There are many reasons for the occurrence of OFCs, including genetics, environment and their combined effects. The combination of genetics and environment is called “epigenetics” [43]. Related studies have shown that low-income families, pesticide exposure history, smoking during pregnancy, gestational diabetes, and heavy metal exposure history such as Pb(lead), Cd (cadmium), and Sr(strontium) are all high-risk risks of OFCs. The reasonable supplement of vitamin, potassium and calcium during pregnancy is a protective factor to reduce the occurrence of OFCs [44,45,46,47]. However, due to the limitation of the number of studies included in this paper and the difference in the quality of the literature, Hansen CA et al. only adjusted the gestational age as a covariate, and lacked corrections for other covariates, which would lead to deviations in the analysis results [26].

Whether the address change during pregnancy will affect the accuracy of the results, many scientists have studied it. Two cohort studies in the United States have shown that the address registered at birth can well replace the residential address during pregnancy. The exposure concentration of air pollutants will not be significantly different due to the difference between the registration address at birth and the residence address during pregnancy [48, 49]. But a cohort study in China ‘s Gansu province found that people who moved were less likely to have adverse birth outcomes than those who did not [50]. Most pregnant women have no movement during pregnancy, and a few pregnant women have short-distance movement during pregnancy. Using the registration address at birth, there may be registration errors. However, there is no significant difference in the exposure concentration of air pollutants during pregnancy, so the address registered at the birth of the fetus can be a good substitute for the residential address during pregnancy [51].

Our study has several advantages. First, we conducted a systematic review and meta-analysis. Compared with individual studies, the evidence level of systematic reviews and meta-analysis is relatively high. Second, we divided OFCs into CL, CP, CL/P and analyzed them with air pollutants respectively. Finally, among the 11 articles we included, 10 studies were low risk of bias and only 1 study was high risk of bias. After adjusting for them, we found that the heterogeneity was lower than before.
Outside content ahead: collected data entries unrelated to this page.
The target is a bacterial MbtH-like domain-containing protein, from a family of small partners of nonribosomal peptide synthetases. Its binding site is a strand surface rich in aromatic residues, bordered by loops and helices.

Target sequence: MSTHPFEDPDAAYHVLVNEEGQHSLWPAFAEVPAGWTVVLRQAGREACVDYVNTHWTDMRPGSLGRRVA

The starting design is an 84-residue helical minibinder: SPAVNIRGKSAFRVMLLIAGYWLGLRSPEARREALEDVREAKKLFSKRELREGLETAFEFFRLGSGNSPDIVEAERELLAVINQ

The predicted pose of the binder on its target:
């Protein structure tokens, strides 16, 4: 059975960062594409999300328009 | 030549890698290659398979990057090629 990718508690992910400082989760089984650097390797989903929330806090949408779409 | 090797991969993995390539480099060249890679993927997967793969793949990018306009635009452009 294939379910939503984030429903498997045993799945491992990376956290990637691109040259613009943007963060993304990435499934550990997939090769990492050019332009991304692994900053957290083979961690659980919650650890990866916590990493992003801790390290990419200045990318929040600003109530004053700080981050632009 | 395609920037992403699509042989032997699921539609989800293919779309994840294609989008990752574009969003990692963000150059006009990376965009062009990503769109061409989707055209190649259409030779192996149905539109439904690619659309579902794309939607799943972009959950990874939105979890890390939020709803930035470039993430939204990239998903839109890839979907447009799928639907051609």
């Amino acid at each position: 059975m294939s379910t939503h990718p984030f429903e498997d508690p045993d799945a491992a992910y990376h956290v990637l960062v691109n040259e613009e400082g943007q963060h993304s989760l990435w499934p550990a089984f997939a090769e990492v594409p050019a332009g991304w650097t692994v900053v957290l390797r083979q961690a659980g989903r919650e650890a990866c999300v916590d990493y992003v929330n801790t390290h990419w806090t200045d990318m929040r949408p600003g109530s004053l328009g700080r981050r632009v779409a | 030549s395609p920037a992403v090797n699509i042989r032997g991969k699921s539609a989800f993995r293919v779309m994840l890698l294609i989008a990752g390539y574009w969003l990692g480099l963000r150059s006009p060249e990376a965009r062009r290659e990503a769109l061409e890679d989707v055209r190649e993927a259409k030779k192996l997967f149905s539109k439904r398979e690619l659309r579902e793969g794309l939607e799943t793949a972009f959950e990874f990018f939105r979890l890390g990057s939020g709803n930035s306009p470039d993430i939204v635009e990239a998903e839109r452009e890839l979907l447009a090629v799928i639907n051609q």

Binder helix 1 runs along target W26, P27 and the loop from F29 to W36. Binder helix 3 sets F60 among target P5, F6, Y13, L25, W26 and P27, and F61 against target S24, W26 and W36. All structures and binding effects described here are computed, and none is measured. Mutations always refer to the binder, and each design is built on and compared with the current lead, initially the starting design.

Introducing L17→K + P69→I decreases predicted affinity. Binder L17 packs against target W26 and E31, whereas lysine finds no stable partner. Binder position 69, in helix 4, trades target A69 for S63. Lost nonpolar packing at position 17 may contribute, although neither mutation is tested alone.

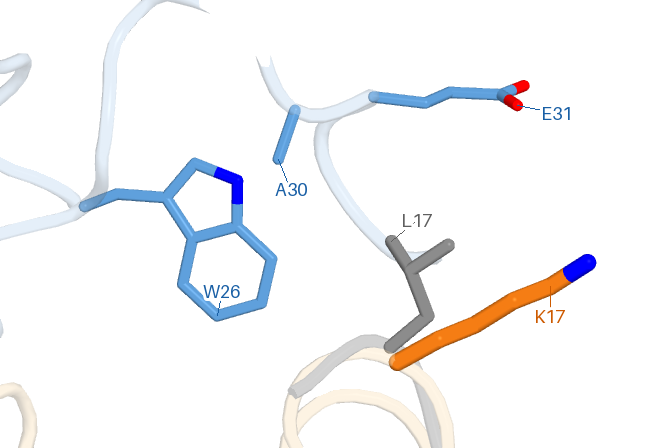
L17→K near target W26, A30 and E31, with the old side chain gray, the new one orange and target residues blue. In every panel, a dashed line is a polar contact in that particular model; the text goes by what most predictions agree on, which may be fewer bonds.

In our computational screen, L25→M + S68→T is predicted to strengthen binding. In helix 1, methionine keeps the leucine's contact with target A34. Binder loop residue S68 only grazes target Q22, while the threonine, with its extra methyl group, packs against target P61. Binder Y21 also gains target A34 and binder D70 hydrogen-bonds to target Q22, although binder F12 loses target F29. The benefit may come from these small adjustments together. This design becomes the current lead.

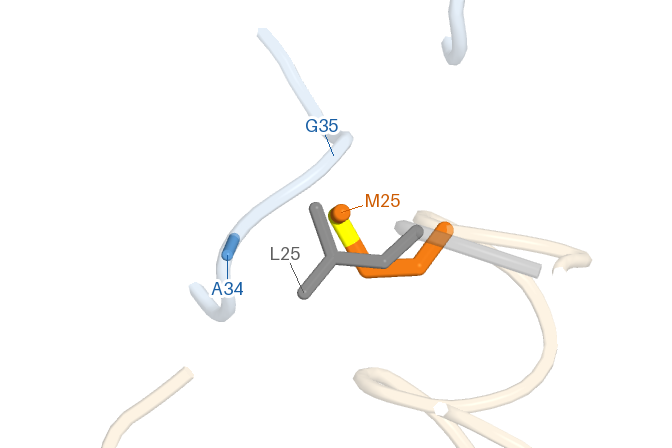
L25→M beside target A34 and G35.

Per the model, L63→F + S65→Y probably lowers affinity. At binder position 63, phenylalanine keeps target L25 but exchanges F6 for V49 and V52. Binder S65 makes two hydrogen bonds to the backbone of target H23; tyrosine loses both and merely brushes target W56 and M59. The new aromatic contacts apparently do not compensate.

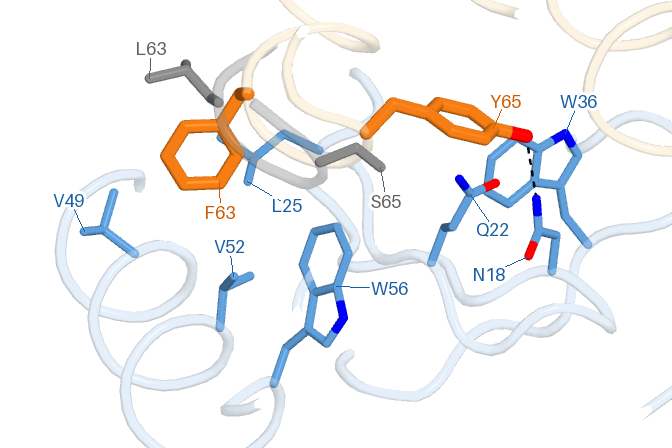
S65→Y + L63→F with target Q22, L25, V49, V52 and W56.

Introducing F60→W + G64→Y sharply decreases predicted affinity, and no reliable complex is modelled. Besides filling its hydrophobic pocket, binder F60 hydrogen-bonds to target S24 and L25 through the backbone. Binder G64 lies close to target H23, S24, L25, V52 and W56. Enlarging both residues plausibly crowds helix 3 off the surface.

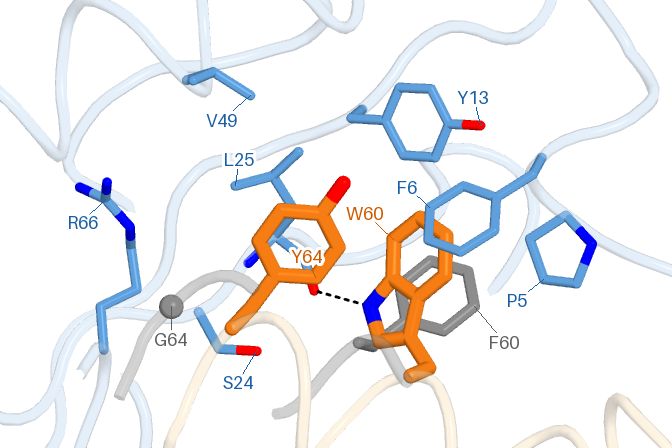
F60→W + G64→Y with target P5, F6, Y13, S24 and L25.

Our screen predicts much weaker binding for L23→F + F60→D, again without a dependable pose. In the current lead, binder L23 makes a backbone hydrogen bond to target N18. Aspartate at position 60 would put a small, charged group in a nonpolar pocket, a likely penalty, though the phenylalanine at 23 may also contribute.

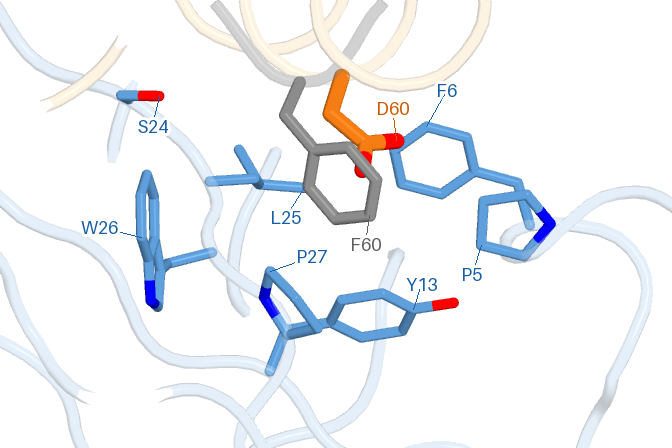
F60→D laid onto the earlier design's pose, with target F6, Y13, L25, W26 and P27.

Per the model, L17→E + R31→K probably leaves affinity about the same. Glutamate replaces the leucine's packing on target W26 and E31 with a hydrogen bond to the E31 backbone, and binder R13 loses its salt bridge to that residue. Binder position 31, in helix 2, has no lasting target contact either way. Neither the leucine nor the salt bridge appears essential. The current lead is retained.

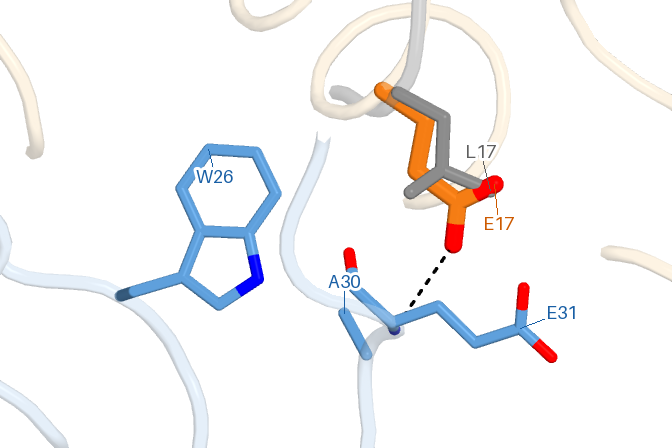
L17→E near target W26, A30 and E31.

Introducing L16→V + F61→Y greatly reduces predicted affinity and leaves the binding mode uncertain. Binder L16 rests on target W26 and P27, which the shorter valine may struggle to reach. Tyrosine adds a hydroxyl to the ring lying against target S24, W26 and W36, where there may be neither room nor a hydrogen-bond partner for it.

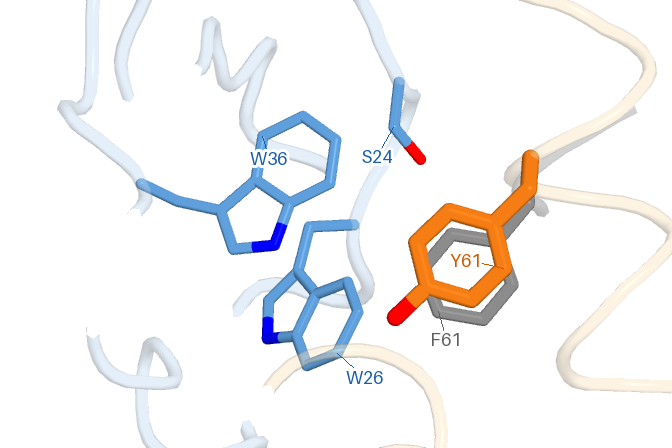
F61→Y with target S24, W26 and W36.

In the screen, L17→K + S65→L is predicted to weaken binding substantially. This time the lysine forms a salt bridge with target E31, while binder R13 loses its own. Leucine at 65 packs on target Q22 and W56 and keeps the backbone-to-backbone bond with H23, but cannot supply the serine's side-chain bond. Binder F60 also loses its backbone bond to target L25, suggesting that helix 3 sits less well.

There are some limitations in our research. First of all, we study the high heterogeneity between some literatures, which is related to the limited number of literatures, different geographical locations, different exposure methods, and large research time span. Secondly, there may be differences in the diagnosis of diseases in different studies. There are no trained nurses to inquire about prenatal exposure factors, and professional doctors use relevant scales to classify and evaluate diseases [52, 53]. Third, in the included literature, there is not enough information for dose response assessment, and we have not been able to assess whether there is a linear relationship between pollutant exposure concentration and the occurrence of OFCs. Fourthly, different studies have different exposure assessment methods. Marshall EG et al., Hansen CA et al. and Liu FH et al. used air quality monitoring stations to monitor the exposure assigned by individuals within a specified radius around, which may lead to measurement errors in exposure concentration, which may cause errors in risk assessment and result deviations [25, 26, 30]. Finally, we used the pregnancy address as the exposure point all studies in this meta-analysis, without considering the possibility of mobility during pregnancy.

Conclusion

In conclusion, the results of this study show that there is a positive correlation between PM2.5, PM10, O3 and OFCs, and there is no statistical significance between residual air pollutants and OFCs. However, this association may be affected by the study area and research-related exposure methods, which are important factors causing heterogeneity, and further large-scale cohort studies are needed to verify this association. It is recommended that future public health work should minimize exposure of pregnant women to related air pollutants.